The DualShock4 features the LED light bar, built into the frame of the controller, integrated with the touch pad. It illuminates a spectrum of colours providing useful information. As in the case with PlayStation Move, different players receive different light bar colours, the first pad get the traditional PS blue, the second gets a red light while the third and fourth controllers illuminate in green and pink respectively, and the lights also correlate with the colours of the PlayStation symbols on the face buttons.


Sony has ditched the age old Start and Select buttons with the introduction of the new 'Share' and 'Options' buttons. The Options button is mostly for navigating mostly menus, while Share is to flaunt your gameplay videos. However we could not play around with the Share feature as we could not manage to get online at the launch event.


Sony apparently considered the possibility of an on-board microphone on the DualShock4 for gamers to communicate with each other. Instead it opted for a simple headset jack and audio speaker located right below the touch pad. The headset will come with the PS4, enabling gamers to chat with friends during online gaming and to hear sound effects from the controller. Sound effects from the controller is something we were introduced to with the Wii Motion controller.


Sony has also made several tweaks to the grips so as to make the DualShock4 more ergonomic, apart from the previously mentioned improvements in the analog sticks, D-pad, triggers etc. The DualShock4 does have a completely revamped design and the grips and the layout have been modified so as to have more surface area in the center. The handles look wider and have been given a new shape which consistently fits in the players hands, eventually providing a better grip.

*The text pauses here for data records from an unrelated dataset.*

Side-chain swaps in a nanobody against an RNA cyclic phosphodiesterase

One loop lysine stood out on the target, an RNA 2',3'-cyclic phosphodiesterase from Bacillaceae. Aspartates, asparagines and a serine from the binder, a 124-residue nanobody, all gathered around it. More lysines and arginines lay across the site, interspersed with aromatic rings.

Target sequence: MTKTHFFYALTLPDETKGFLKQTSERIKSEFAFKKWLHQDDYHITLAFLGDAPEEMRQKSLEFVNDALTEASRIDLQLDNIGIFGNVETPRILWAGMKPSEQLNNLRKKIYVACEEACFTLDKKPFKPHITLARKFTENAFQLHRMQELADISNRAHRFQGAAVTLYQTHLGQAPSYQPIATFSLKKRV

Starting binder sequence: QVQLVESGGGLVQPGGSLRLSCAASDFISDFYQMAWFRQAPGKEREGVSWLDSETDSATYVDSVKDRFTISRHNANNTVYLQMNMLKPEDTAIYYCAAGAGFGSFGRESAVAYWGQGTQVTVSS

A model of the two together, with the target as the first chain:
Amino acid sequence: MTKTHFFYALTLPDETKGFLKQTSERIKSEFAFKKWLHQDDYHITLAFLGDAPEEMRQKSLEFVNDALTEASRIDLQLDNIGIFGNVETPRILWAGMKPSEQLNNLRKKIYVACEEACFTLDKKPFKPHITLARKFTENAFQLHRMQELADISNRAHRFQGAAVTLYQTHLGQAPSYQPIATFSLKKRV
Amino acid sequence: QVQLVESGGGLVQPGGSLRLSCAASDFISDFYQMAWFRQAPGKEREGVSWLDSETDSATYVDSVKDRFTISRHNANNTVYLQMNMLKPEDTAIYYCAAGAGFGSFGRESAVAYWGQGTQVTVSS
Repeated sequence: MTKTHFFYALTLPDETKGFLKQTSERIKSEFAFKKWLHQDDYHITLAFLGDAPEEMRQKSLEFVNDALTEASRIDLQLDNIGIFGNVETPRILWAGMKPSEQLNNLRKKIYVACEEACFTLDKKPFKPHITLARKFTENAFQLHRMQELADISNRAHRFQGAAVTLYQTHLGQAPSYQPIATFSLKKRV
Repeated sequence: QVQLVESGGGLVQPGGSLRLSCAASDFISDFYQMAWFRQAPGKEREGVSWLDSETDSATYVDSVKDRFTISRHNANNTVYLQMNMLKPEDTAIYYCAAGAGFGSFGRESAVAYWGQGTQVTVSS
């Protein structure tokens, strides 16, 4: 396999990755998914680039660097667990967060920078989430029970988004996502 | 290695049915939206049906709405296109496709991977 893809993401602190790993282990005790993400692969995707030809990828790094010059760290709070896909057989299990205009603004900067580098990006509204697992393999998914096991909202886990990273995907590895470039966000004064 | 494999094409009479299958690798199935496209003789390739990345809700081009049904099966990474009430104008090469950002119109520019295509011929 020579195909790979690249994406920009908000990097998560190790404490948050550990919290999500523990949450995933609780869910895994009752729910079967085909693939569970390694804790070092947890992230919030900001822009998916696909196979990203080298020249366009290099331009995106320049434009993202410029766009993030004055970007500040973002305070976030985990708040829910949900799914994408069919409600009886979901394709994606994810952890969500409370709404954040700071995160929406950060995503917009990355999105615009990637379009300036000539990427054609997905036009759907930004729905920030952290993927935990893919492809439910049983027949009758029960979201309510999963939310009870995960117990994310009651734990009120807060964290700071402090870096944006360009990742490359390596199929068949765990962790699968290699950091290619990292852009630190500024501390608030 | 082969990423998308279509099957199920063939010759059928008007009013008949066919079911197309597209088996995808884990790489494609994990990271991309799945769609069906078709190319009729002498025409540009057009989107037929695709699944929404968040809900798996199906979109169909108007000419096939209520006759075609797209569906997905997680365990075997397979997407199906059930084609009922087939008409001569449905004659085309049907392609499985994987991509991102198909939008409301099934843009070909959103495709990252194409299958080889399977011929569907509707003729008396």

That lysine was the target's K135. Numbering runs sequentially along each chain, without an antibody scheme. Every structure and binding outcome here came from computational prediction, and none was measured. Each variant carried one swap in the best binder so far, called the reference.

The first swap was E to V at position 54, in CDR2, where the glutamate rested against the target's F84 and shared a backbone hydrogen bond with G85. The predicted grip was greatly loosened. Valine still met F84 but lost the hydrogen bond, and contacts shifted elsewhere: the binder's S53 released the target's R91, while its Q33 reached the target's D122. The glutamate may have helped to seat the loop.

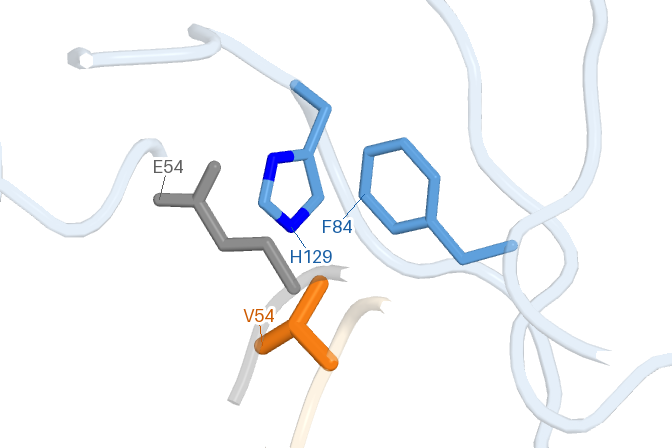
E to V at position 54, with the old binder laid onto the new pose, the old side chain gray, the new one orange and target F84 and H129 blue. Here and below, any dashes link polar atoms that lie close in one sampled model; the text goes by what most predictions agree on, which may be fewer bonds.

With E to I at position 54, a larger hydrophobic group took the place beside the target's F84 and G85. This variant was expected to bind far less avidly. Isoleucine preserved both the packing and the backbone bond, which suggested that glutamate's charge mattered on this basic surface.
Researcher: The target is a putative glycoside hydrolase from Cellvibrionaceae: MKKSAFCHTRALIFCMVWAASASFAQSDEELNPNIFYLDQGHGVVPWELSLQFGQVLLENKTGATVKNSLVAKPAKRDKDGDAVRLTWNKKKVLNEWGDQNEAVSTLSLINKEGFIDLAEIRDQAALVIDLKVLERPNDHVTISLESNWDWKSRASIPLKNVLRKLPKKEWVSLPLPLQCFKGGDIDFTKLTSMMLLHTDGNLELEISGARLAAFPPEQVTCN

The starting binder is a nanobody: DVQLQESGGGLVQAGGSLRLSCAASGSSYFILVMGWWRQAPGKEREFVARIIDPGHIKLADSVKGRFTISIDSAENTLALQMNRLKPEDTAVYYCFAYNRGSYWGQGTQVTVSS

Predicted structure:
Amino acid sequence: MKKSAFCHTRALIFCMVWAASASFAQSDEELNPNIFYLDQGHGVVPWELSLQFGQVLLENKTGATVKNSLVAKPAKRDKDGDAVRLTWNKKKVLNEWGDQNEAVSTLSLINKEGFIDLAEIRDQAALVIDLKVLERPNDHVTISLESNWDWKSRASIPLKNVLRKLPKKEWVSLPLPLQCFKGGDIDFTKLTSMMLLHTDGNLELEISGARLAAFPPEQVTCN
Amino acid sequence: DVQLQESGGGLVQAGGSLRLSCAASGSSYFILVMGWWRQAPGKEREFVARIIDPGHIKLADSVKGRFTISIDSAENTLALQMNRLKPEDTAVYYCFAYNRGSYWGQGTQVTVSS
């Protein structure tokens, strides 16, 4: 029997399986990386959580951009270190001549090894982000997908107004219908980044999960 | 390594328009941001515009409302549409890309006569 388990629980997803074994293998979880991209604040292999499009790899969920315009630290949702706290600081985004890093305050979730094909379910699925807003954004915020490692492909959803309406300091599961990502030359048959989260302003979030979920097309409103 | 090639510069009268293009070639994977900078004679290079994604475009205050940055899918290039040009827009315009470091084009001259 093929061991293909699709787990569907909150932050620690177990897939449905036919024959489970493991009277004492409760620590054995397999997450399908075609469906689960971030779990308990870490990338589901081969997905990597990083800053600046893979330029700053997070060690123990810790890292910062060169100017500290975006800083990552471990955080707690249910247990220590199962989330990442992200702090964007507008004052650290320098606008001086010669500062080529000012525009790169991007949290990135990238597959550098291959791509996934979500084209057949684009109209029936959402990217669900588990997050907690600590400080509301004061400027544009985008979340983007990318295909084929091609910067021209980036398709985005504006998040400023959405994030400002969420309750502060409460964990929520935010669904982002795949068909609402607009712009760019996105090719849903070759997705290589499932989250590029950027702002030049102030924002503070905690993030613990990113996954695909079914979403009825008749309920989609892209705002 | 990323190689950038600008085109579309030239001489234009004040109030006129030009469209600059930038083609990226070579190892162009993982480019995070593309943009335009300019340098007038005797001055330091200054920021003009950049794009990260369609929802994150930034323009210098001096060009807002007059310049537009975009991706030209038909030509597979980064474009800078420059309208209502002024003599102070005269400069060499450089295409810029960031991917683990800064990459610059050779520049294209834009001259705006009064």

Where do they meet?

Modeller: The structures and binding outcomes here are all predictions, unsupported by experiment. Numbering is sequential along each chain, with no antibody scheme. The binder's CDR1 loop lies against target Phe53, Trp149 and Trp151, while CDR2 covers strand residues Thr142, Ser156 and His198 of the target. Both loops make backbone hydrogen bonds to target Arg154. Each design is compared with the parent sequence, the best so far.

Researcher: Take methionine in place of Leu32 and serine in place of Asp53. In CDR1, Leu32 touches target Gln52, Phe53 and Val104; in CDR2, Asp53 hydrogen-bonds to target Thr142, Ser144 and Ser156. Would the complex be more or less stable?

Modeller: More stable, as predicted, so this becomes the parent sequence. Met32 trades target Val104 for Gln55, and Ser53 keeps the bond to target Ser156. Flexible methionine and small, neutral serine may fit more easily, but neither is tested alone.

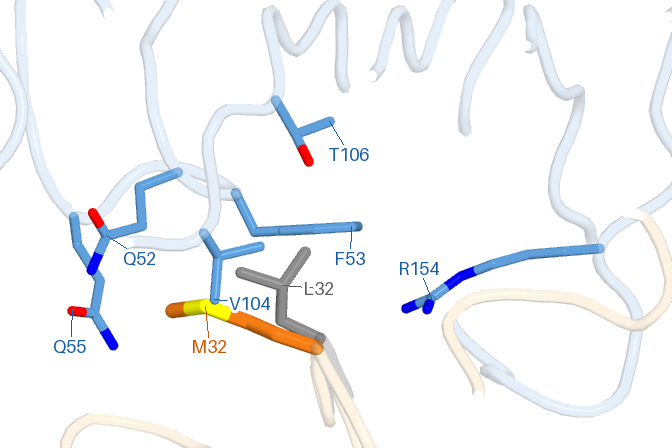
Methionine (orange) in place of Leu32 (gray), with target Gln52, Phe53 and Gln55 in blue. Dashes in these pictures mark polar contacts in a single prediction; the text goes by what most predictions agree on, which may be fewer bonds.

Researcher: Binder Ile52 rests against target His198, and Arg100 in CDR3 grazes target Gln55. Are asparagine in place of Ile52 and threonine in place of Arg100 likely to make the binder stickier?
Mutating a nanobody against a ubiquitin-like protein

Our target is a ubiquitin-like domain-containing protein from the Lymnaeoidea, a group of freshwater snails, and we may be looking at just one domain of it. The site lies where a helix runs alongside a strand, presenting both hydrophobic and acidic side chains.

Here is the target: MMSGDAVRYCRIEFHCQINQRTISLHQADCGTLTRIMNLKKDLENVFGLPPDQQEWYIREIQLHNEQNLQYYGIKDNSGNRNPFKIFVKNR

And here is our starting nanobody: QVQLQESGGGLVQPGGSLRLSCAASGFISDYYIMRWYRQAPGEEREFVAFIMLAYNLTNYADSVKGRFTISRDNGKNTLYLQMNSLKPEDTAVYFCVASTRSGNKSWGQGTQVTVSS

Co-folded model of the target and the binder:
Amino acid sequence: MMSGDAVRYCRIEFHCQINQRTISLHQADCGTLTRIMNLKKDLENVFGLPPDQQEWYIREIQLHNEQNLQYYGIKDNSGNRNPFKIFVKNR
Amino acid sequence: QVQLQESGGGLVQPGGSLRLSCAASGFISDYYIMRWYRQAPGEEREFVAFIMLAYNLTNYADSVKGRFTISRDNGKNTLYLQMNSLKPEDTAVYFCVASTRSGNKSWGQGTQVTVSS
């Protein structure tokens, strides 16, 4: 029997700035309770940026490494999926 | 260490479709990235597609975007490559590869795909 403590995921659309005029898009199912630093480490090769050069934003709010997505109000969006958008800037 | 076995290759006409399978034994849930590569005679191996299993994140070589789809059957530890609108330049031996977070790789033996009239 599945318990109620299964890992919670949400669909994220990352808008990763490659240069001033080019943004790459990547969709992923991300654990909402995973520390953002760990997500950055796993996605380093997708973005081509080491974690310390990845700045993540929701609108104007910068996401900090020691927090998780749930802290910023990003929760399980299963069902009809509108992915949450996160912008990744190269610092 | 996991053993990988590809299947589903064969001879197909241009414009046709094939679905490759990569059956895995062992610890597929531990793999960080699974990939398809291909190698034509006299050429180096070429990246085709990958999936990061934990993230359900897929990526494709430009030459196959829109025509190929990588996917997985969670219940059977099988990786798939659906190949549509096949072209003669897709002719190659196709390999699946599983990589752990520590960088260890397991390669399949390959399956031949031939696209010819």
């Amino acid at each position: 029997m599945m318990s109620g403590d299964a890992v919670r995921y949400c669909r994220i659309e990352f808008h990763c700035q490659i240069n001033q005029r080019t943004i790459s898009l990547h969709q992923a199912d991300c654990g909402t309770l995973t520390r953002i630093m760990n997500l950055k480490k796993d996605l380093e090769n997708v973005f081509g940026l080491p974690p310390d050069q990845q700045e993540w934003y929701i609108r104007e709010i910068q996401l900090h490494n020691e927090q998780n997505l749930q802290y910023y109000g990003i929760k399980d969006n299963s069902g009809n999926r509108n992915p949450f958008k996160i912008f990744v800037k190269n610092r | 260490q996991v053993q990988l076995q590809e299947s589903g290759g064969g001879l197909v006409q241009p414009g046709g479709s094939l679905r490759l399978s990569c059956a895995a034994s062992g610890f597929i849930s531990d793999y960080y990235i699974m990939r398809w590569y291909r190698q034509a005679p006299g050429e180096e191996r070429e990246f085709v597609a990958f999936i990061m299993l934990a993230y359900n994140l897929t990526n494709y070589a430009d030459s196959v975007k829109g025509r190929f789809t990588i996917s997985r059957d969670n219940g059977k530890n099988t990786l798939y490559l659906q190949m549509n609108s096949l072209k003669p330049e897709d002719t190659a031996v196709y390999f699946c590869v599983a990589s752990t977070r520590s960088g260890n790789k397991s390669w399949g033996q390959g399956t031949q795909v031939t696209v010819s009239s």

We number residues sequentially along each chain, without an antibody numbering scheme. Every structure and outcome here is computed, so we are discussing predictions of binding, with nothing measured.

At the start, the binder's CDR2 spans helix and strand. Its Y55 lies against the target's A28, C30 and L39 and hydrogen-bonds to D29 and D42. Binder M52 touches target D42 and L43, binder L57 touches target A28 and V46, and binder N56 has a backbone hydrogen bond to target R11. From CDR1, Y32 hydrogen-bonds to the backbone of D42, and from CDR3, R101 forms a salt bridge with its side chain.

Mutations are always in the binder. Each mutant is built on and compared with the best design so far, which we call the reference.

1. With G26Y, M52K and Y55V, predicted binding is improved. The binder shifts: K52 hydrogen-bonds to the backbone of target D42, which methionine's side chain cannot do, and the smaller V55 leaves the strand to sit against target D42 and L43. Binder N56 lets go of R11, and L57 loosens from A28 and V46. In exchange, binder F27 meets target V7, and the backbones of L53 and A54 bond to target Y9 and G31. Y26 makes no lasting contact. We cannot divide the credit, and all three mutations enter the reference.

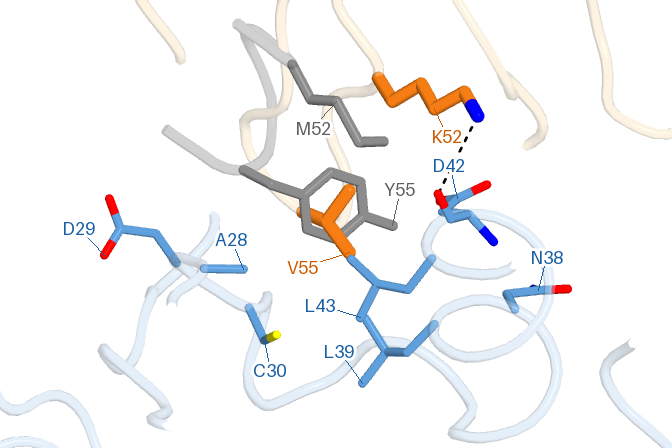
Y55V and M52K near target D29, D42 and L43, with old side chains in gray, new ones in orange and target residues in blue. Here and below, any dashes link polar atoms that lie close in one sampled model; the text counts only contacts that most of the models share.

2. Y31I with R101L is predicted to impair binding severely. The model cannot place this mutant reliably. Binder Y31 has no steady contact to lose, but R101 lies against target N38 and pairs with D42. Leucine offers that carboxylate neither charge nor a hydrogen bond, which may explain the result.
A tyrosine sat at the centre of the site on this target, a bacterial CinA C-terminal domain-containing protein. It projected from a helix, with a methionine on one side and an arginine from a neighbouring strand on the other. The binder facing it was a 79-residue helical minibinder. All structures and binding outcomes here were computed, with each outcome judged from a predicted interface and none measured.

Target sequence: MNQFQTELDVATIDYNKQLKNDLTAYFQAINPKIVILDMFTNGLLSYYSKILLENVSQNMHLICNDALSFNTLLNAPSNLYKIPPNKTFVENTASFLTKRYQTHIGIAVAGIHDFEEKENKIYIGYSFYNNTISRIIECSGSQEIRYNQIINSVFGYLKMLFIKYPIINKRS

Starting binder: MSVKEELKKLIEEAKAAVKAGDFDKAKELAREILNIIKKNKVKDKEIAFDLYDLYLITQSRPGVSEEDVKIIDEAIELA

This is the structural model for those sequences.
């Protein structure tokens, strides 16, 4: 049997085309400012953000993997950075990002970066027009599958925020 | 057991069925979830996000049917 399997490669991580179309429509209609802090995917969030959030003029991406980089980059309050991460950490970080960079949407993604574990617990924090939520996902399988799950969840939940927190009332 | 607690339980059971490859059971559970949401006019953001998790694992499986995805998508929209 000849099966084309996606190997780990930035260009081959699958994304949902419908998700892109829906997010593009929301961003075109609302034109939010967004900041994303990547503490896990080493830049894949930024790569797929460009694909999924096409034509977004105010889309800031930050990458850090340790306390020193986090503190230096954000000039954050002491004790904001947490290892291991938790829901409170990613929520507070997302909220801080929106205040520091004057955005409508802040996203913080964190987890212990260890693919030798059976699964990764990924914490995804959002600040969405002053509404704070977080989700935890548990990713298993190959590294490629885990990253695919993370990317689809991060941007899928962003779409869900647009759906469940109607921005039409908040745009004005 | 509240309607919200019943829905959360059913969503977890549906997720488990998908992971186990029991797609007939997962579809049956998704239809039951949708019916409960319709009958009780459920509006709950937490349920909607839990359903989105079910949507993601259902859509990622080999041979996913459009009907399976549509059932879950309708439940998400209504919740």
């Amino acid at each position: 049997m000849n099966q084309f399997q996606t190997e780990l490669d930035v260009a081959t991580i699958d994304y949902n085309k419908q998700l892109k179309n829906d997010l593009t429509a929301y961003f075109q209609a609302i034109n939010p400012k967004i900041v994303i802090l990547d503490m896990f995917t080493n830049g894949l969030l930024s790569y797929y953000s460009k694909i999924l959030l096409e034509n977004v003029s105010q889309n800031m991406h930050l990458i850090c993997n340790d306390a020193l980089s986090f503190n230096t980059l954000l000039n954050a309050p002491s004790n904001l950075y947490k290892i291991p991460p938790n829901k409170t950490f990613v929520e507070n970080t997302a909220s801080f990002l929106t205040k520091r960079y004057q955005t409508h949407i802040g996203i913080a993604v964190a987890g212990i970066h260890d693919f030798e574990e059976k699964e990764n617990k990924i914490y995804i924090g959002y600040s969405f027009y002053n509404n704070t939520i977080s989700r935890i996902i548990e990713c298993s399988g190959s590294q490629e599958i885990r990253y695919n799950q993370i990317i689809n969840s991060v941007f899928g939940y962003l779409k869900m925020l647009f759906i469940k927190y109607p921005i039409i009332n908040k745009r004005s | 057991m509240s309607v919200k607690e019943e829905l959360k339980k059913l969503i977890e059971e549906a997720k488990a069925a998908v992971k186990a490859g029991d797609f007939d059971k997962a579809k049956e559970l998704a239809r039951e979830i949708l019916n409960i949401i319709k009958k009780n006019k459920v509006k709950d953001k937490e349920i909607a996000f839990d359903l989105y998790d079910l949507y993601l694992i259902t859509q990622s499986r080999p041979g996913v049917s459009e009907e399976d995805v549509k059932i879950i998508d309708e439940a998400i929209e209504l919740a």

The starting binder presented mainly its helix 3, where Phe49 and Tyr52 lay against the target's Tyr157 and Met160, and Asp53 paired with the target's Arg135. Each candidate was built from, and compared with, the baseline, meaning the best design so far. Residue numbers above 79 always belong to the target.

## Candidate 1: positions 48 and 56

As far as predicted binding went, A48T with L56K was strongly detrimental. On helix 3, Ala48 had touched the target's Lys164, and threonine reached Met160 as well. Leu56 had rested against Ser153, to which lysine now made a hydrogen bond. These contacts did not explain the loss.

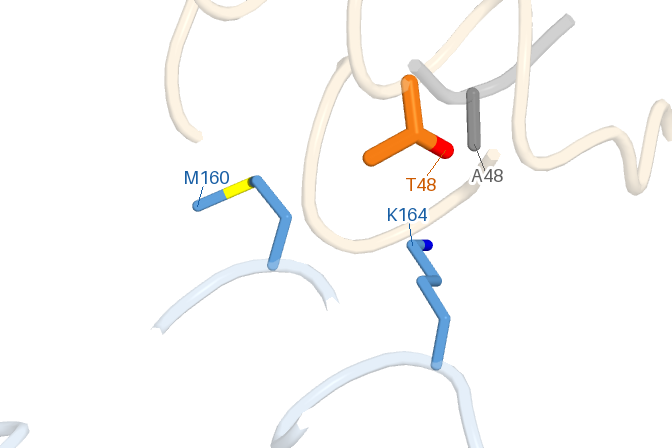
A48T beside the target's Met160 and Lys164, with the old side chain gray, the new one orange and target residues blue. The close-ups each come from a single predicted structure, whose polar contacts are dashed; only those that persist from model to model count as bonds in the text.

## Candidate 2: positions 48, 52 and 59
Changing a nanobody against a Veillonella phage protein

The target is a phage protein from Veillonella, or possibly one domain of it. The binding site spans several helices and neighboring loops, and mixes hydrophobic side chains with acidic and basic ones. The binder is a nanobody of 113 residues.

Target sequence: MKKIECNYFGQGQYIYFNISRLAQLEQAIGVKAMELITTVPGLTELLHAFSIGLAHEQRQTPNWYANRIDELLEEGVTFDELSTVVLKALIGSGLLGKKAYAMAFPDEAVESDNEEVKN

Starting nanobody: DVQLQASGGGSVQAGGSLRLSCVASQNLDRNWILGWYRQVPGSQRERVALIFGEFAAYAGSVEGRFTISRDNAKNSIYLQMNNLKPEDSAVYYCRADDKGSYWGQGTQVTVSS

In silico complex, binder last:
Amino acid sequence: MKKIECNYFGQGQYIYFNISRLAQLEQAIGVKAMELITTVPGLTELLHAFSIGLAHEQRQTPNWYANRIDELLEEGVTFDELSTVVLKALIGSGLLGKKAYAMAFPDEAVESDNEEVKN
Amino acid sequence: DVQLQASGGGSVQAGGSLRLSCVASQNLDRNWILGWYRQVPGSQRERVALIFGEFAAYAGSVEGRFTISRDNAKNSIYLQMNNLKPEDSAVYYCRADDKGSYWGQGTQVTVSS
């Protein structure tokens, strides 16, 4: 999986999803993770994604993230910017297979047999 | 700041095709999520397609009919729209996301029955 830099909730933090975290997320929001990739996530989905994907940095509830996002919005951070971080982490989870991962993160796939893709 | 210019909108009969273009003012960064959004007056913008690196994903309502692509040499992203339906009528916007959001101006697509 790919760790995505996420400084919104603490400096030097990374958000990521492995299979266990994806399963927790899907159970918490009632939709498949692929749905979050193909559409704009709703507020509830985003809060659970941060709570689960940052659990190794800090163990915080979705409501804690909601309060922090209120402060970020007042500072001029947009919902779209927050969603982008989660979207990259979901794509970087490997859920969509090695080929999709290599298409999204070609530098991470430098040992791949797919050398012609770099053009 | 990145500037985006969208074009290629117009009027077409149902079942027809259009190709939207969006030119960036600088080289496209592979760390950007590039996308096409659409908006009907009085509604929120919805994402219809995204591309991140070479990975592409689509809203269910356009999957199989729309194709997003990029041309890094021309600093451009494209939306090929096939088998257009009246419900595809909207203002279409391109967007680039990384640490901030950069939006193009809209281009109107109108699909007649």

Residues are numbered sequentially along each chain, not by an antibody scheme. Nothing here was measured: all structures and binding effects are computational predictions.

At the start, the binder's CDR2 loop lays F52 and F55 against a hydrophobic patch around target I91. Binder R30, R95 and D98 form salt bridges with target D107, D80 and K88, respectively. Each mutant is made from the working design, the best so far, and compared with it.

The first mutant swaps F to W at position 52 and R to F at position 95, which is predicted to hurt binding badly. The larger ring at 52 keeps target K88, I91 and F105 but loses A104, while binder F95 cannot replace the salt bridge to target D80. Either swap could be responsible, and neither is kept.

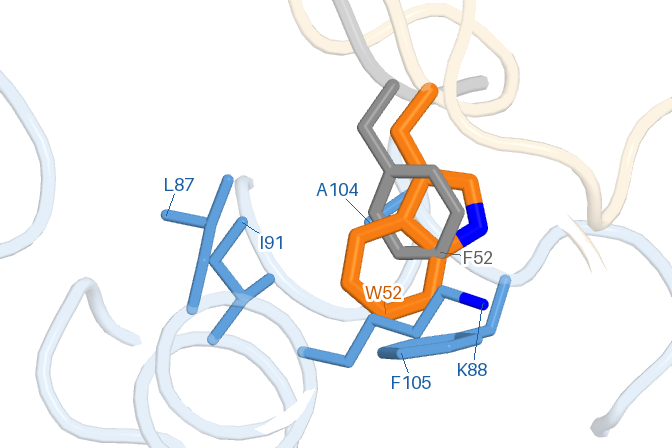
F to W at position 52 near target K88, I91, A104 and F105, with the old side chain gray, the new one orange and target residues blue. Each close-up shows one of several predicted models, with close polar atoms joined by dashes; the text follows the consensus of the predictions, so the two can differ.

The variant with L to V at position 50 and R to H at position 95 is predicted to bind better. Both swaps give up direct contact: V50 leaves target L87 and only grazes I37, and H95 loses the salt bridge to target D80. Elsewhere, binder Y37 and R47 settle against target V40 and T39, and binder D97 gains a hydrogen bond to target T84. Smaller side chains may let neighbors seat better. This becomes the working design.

The DualShock4 weighs somewhere around 210 grams, slightly more than the DualShock3 (191 grams). Sony is well aware of the fact that the original PS3 controller was way too light. Its successor, the DualShock3 picked up some weight, and the DualShock4 is even heavier.

The DualShock 4 certainly lives up to our expectations of a next gen controller, Sony seems to have put in a lot of time and effort to eventually come out with a such a slick looking controller.